Только две особенности остались у него с девичьих дней: он не благословлял Господа за то, что Тот не сделал его женщиной[11], и не забыл золотистую косу своего детства. Иногда, незаметно для себя самого, он подымал руку к макушке и проводил ладонью по затылку, проверяя там с той же надеждой и желанием, с какими проверяет по сей день.

А порой он начинал в нетерпении искать утраченное и тогда принимался лихорадочно обшаривать погреба и чердаки, кладовые с продуктами и сундуки с постельным бельем — совсем как он это делает и сегодня.

Но украденную у него великолепную золотистую косу он так и не нашел.

Однажды, однако, Моше прибыл по делам в Одессу, на рынок, где торговали зерном. И там, возле одного из греческих ресторанов на портовой улице, он увидел еврейскую девушку, которая была так похожа на него своим видом и движениями, как будто явилась прямиком из давних надежд его матери.
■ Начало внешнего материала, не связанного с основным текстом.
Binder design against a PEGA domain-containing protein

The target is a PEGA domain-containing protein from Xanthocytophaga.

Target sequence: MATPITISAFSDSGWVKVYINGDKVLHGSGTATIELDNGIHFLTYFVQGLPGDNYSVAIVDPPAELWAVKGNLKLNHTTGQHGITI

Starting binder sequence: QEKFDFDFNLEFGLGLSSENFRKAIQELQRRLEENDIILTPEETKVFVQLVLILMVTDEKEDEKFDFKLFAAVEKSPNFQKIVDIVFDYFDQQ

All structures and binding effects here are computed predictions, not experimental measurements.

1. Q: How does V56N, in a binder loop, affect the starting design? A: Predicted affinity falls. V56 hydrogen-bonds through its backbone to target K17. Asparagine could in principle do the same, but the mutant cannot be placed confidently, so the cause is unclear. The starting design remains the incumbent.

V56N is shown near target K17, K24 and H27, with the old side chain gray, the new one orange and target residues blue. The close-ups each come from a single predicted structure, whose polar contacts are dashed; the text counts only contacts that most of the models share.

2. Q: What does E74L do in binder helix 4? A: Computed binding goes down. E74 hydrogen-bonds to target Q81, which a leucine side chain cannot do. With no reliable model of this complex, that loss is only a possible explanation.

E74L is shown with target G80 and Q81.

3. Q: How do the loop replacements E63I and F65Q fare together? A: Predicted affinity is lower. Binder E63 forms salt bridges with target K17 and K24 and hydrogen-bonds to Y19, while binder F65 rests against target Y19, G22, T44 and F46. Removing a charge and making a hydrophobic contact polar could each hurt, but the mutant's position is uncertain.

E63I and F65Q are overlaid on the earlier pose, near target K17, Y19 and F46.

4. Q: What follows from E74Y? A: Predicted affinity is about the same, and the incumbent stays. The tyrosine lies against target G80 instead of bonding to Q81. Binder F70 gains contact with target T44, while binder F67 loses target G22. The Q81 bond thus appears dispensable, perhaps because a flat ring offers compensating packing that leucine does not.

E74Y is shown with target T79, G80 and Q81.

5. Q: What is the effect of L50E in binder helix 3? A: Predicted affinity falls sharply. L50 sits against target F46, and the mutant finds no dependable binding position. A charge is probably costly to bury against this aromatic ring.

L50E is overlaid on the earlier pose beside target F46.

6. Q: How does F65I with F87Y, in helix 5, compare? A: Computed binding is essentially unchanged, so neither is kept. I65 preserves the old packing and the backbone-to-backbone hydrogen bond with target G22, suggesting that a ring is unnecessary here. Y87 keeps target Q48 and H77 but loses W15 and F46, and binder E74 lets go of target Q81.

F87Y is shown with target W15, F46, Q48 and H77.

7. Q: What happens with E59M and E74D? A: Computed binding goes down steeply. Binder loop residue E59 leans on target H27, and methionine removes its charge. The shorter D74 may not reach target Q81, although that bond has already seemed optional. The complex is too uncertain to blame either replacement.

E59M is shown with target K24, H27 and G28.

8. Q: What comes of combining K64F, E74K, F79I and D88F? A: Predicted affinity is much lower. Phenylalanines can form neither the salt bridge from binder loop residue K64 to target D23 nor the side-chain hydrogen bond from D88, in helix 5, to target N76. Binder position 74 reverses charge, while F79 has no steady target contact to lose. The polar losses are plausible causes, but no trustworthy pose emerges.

Моше понял, что видит свое женское отражение, ту прославленную женскую половину, что заключена в теле каждого мужчины и о которой все мечтают и толкуют, но увидеть удостаиваются лишь немногие, а потрогать — считанные единицы.
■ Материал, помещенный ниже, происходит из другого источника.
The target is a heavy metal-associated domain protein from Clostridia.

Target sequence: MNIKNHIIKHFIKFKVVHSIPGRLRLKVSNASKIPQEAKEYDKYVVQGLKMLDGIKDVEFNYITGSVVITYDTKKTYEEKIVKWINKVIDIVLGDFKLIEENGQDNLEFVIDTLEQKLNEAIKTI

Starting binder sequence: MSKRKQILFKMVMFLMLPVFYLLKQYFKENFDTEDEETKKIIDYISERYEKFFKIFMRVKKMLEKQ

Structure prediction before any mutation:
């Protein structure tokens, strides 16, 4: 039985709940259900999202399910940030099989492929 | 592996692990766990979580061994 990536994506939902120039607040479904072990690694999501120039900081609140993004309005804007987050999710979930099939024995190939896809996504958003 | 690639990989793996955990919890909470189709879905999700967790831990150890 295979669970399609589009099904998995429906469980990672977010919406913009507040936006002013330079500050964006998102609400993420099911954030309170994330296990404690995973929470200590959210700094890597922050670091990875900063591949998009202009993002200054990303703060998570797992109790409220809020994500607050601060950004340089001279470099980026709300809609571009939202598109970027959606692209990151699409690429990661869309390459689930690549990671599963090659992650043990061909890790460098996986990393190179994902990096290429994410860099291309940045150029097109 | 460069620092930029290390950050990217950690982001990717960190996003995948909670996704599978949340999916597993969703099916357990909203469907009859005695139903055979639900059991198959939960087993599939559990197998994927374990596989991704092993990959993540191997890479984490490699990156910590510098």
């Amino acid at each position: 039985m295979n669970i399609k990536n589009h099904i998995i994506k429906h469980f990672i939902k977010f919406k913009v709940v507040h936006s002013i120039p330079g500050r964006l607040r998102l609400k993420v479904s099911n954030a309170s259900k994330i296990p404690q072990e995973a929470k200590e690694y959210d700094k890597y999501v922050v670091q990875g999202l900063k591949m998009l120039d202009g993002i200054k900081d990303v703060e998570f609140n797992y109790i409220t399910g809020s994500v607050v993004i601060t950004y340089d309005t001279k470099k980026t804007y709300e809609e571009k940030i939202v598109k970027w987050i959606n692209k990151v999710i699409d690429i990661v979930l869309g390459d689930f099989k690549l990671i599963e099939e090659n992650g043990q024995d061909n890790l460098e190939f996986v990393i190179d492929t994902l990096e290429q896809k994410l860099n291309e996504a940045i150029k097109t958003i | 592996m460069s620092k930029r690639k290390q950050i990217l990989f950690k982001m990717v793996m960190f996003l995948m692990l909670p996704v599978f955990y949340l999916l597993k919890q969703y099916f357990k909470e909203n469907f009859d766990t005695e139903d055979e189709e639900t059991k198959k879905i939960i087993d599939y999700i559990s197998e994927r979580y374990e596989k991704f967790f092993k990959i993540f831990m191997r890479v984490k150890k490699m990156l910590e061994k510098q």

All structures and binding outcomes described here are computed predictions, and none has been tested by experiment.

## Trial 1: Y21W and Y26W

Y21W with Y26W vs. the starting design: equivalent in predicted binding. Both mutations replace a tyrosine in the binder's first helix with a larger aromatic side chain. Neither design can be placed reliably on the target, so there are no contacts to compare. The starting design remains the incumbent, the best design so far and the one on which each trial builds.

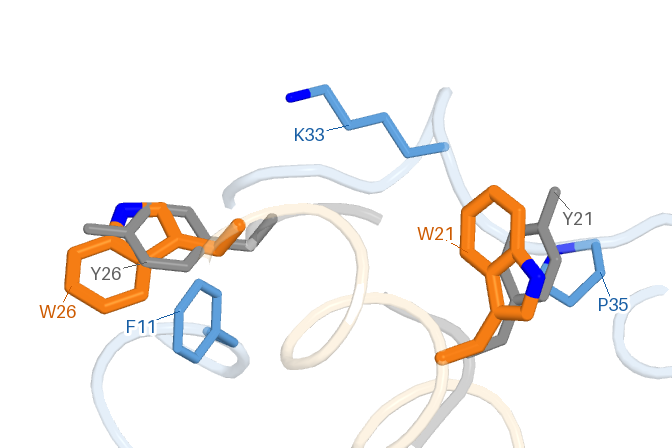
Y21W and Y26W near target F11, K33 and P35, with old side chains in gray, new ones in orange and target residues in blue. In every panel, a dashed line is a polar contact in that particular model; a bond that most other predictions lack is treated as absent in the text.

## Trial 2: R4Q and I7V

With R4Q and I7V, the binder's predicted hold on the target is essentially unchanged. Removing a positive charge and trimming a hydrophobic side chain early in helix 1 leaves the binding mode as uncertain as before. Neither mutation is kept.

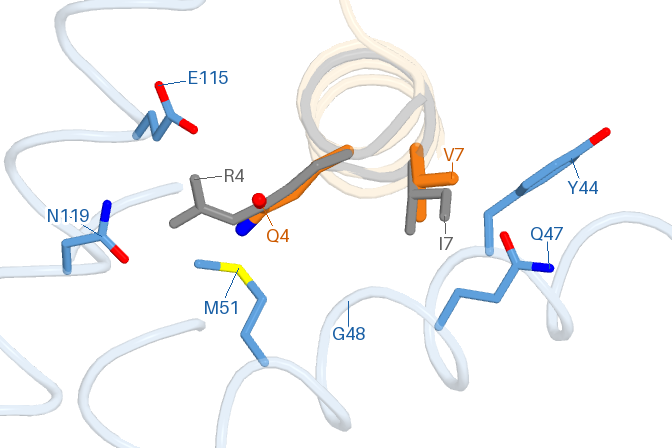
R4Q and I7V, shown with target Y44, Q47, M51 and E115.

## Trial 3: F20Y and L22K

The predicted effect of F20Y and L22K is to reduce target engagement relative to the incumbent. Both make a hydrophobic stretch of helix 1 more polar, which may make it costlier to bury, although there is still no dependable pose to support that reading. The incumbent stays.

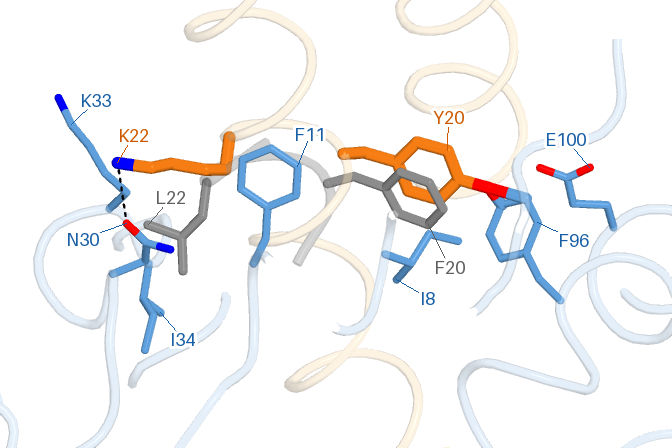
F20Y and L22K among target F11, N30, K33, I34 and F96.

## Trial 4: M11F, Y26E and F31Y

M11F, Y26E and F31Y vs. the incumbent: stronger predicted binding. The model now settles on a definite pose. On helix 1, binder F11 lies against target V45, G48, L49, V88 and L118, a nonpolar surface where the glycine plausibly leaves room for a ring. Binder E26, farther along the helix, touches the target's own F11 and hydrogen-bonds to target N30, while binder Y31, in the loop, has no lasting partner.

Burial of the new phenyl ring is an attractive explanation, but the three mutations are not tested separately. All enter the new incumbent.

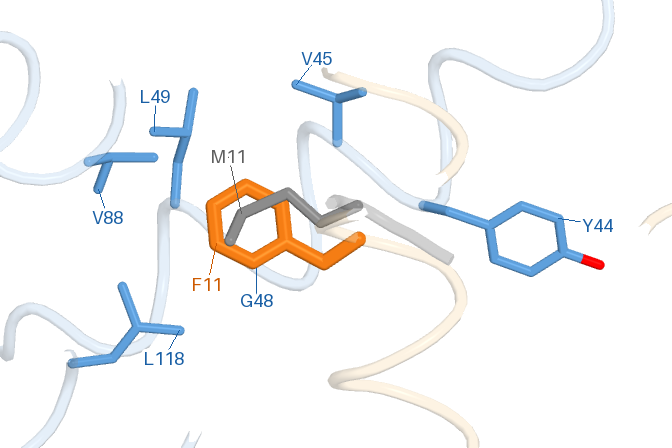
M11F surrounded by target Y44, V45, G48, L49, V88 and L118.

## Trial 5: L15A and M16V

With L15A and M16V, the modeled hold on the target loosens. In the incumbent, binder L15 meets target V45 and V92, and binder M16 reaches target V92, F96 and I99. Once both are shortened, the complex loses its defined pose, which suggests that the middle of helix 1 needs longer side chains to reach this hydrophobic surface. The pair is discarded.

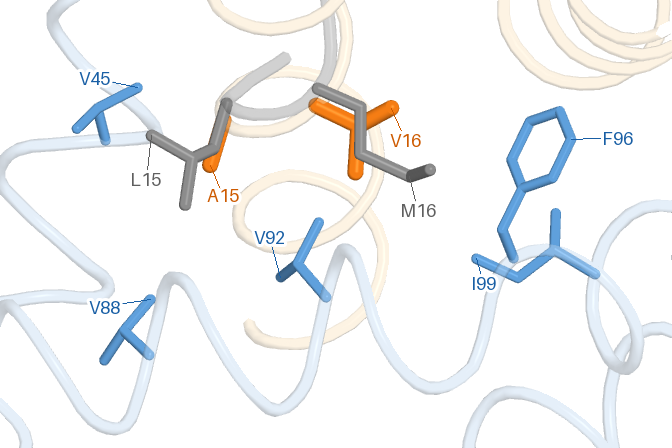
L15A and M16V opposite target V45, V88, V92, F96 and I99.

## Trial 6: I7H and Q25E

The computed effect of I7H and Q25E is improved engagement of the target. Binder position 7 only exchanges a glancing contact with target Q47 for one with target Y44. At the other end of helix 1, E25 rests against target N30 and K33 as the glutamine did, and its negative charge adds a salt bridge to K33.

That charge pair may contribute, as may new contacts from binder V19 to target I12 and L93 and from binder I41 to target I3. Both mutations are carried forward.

Целый день он ходил за ней следом, гладил в воображении заплетенное золото ее волос и вдыхал воздух, сквозь который прошло ее тело, а потом она заметила его, улыбнулась ему и села с ним на скамейку в общественном парке. Ее звали Тоня. Моше лущил для нее жареные тыквенные семечки, вытащил перочинный нож, чтобы нарезать ей астраханские яблоки, которые купил для них обоих, и разделил с ней кусок твердого сыра, который мать дала ему с собой в дорогу.
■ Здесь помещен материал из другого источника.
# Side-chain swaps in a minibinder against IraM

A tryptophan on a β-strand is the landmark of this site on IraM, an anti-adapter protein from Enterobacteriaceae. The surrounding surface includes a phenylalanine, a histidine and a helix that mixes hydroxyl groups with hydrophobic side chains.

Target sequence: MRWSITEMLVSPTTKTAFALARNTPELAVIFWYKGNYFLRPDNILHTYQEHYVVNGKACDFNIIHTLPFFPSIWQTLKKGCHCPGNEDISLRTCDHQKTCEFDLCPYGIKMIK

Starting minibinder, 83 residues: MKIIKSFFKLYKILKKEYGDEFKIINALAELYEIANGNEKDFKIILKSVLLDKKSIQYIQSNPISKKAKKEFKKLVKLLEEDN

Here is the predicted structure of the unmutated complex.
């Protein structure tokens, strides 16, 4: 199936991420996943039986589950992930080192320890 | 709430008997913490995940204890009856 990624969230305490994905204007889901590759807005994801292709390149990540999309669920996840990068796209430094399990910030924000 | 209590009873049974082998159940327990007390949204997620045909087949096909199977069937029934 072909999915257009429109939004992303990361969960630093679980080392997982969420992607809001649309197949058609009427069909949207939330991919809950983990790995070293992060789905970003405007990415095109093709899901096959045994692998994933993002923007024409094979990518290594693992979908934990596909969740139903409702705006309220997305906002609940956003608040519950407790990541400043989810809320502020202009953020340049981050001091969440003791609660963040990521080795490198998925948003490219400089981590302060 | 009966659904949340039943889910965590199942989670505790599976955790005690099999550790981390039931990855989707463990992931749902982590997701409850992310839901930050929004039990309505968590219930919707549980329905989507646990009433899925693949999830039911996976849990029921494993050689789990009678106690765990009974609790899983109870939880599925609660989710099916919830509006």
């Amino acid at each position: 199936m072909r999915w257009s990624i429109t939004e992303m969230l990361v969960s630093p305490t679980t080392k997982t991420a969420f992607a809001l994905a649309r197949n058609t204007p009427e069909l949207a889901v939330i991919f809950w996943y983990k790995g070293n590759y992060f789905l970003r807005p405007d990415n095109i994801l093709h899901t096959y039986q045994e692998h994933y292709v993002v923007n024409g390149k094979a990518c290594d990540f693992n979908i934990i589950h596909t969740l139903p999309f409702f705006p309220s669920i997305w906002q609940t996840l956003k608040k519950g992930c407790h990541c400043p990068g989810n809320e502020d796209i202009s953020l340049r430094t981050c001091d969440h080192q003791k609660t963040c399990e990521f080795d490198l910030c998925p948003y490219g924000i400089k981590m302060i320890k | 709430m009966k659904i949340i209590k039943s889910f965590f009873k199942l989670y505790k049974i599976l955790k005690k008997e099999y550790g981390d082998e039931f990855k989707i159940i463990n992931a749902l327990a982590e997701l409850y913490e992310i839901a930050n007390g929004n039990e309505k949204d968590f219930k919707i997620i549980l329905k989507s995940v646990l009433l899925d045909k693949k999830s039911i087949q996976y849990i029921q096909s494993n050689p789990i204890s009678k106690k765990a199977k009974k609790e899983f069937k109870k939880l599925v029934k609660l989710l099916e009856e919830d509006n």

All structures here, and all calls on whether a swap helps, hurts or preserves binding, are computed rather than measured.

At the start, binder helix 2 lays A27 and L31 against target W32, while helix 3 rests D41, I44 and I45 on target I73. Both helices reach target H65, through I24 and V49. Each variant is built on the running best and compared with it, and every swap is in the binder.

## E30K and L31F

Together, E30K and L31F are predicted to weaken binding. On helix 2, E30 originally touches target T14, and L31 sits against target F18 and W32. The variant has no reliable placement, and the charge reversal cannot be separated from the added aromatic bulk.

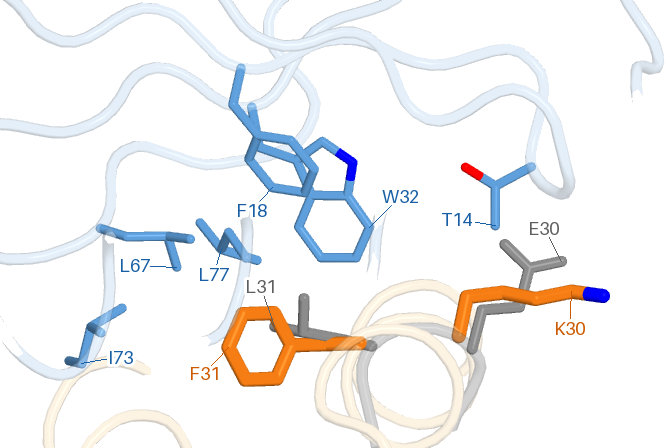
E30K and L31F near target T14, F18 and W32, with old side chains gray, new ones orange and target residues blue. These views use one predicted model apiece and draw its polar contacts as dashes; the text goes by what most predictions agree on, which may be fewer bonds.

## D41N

— Ты сестра мне, — сказал он ей с волнением, которое не вязалось с грубой тяжеловесностью его тела. — Ты моя сестра, которой у меня никогда не было.

Стояло лето. В жарком воздухе плыли ароматы рынка. В порту кричали чайки и пароходы. Тонино лицо сверкало от любви, от солнца и от радости.

Моше сказал, что хочет привезти ее в подарок своей матери, и Тоня засмеялась и сказала, что приедет.

Неделю спустя Моше вернулся в Одессу с двумя старшими братьями и забрал Тоню, в сопровождении двух ее старших братьев, в материнский дом.

Когда мать увидела Тоню, у нее перехватило дыхание. Она назвала ее «доченькой», и шесть облачков тотчас омрачили лица шести ее предыдущих невесток, ни одна из которых не заслужила у нее такого обращения.

Вдова смеялась, потом плакала, а потом сказала, что теперь сможет наконец спокойно присоединиться к своему умершему супругу.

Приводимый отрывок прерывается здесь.